Report every line below that holds the word "minibinder".

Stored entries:
········
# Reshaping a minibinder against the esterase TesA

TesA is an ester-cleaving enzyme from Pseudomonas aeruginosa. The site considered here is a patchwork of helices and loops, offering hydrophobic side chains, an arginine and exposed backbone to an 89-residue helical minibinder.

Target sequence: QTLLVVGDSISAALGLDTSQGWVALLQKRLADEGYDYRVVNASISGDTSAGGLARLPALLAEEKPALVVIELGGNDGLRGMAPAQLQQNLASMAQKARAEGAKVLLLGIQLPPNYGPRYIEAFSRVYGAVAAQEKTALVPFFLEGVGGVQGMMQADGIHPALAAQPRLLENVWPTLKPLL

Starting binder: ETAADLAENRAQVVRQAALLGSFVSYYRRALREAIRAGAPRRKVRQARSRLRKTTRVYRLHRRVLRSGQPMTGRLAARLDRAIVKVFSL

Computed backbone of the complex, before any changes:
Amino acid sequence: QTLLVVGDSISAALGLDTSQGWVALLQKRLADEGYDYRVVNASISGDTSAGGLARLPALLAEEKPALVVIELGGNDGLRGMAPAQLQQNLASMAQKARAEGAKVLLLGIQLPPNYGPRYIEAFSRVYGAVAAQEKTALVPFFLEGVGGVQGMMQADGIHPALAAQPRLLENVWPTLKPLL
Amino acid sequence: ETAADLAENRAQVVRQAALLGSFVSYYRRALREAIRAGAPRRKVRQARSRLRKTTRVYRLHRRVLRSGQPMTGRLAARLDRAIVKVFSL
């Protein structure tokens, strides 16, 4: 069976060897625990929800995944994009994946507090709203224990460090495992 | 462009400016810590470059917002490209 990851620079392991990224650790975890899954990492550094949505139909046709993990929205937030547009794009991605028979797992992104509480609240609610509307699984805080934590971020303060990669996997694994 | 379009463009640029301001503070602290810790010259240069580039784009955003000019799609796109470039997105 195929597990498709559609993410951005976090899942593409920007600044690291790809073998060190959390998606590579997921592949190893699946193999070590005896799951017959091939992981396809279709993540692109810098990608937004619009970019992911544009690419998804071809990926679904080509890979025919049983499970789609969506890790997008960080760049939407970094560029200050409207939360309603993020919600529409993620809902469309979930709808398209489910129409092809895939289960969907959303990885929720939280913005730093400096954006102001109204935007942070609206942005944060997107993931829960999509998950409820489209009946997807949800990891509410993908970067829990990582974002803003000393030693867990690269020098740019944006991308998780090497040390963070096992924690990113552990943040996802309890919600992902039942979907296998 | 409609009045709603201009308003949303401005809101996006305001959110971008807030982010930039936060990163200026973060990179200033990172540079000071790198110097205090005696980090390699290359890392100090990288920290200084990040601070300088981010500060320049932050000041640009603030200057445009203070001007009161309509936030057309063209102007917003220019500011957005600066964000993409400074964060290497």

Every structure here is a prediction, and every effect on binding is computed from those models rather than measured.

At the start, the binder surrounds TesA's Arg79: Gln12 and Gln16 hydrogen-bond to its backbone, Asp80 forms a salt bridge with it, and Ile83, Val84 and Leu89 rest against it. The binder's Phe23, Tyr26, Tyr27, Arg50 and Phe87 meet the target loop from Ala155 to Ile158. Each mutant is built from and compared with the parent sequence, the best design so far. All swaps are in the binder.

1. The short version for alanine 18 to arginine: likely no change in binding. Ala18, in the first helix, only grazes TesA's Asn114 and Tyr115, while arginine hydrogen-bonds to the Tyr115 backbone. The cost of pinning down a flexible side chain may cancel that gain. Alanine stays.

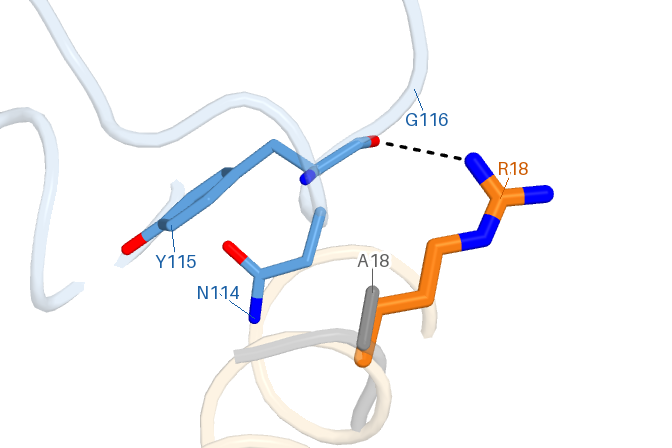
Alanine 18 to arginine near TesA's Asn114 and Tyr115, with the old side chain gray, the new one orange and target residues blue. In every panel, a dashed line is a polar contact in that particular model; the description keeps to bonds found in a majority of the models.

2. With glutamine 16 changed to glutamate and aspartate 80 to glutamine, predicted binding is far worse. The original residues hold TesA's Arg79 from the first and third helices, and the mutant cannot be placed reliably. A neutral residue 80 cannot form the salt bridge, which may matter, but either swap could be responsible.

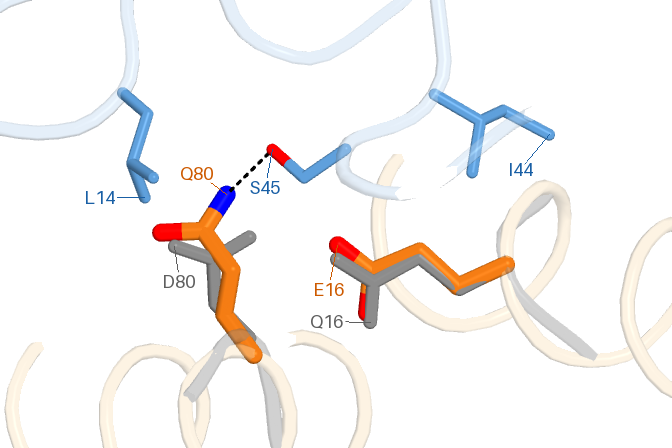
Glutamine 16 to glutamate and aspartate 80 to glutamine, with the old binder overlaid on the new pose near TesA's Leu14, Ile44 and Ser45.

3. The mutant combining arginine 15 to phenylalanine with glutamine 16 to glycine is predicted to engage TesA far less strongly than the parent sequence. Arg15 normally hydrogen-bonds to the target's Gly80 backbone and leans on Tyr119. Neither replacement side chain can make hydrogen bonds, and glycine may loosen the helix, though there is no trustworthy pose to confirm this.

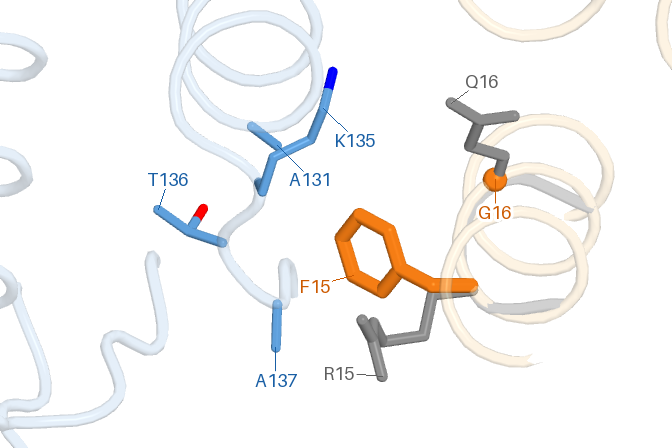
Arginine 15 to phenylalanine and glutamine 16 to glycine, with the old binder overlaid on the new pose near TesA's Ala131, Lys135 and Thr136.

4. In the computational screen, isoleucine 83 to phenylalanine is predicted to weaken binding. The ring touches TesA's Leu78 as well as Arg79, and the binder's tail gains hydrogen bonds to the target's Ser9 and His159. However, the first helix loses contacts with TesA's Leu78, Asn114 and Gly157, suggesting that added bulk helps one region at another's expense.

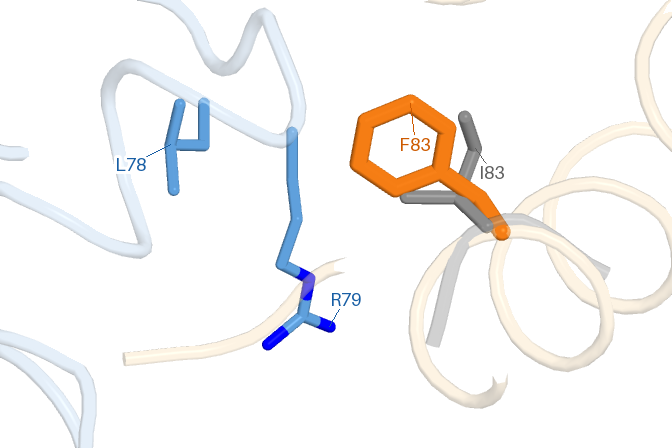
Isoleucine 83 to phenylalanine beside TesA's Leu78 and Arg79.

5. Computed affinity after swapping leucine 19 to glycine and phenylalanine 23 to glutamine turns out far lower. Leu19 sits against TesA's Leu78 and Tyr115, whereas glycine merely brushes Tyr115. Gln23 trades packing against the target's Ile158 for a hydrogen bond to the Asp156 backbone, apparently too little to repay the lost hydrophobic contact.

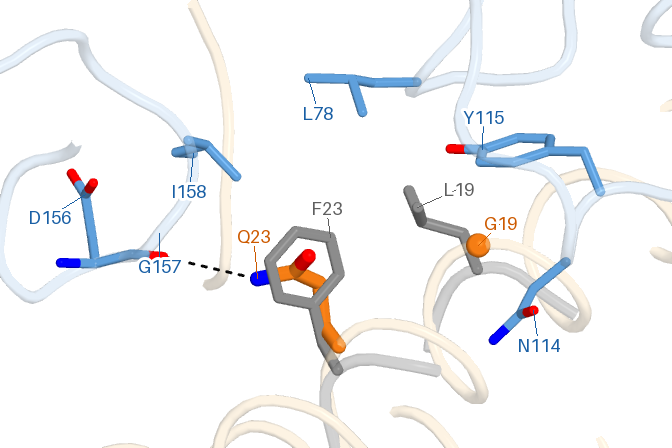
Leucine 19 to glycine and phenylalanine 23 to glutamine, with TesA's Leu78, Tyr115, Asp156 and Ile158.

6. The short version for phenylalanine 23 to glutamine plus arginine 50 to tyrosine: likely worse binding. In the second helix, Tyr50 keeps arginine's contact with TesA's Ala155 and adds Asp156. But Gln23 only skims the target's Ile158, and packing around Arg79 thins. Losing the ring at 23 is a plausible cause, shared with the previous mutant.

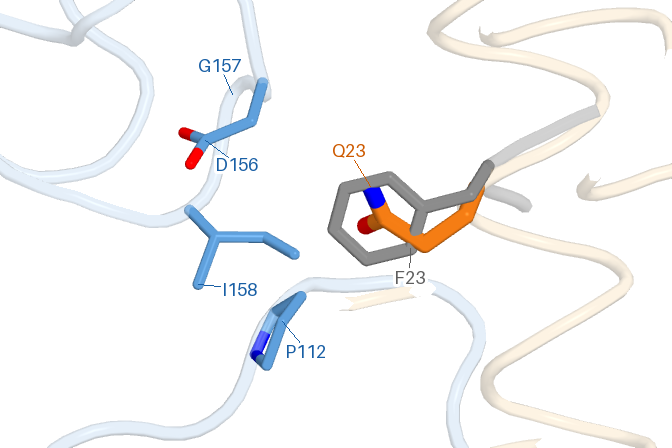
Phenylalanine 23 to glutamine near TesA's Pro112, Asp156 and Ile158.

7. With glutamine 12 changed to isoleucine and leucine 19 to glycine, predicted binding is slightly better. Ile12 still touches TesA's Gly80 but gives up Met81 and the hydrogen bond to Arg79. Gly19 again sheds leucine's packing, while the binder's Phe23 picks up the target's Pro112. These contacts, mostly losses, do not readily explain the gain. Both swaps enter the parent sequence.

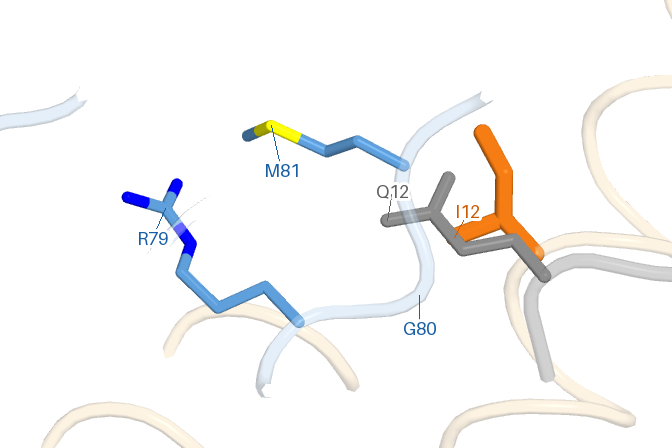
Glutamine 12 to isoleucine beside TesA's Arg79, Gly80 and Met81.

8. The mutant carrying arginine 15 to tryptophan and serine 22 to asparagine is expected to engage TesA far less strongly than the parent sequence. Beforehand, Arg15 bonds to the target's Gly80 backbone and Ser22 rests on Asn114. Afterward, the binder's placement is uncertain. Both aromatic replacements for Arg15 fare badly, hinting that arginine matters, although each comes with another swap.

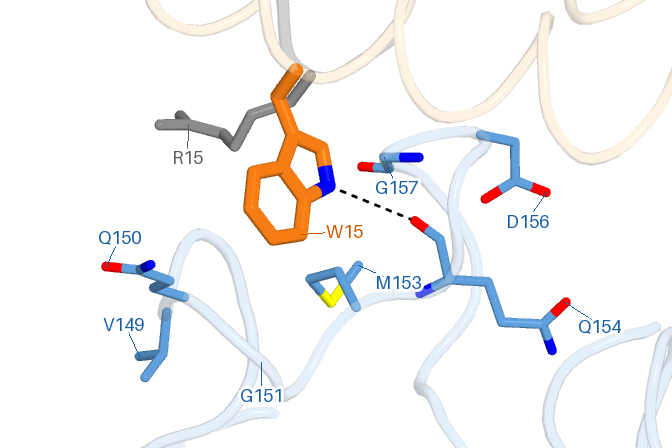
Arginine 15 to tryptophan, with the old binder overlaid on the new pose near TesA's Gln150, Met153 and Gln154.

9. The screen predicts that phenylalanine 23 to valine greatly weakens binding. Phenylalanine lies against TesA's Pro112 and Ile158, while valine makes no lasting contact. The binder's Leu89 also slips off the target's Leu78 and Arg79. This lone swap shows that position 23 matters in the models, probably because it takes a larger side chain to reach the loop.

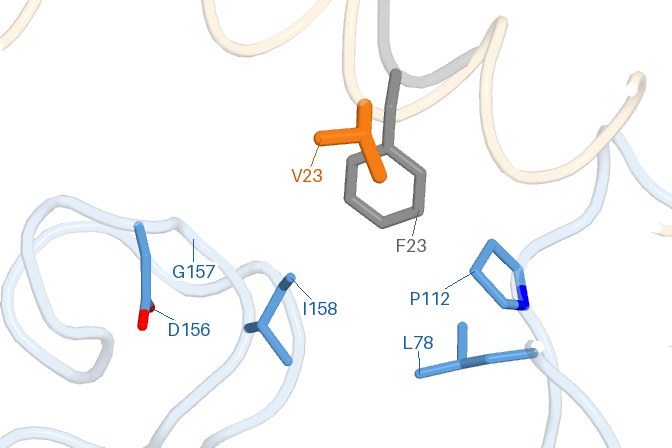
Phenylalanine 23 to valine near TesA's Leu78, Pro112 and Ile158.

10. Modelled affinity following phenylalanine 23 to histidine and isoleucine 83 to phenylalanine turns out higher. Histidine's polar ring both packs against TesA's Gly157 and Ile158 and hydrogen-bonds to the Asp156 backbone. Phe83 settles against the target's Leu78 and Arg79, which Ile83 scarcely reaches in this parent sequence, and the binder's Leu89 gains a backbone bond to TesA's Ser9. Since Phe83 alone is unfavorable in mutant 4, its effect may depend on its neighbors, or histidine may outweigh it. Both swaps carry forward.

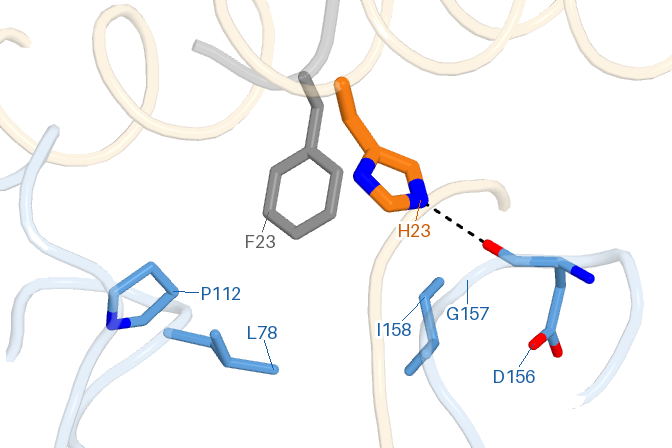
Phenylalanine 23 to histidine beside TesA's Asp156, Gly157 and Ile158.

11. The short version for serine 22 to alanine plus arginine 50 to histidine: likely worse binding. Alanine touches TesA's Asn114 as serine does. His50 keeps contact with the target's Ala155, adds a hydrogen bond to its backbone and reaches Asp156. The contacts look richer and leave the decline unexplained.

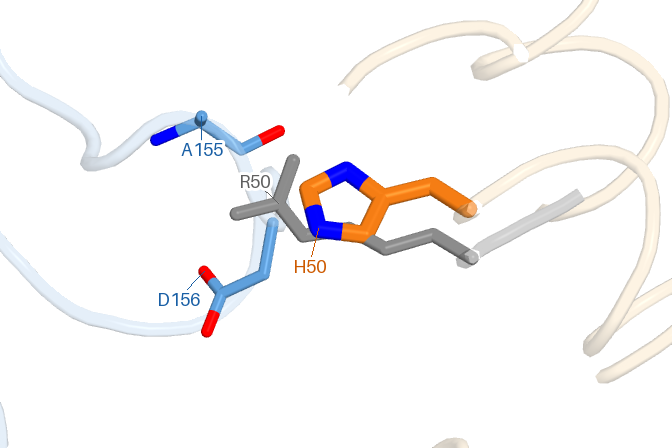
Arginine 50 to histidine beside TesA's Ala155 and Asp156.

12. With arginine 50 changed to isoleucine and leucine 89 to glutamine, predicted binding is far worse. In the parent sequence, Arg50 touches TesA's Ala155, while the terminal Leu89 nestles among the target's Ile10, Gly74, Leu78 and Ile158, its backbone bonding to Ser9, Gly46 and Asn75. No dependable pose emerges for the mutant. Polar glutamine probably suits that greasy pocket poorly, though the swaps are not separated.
········
• **Output for this task**:
# Reshaping a minibinder against the esterase TesA
TesA is an ester-cleaving enzyme from Pseudomonas aeruginosa. The site considered here is a patchwork of helices and loops, offering hydrophobic side chains, an arginine and exposed backbone to an 89-residue helical minibinder.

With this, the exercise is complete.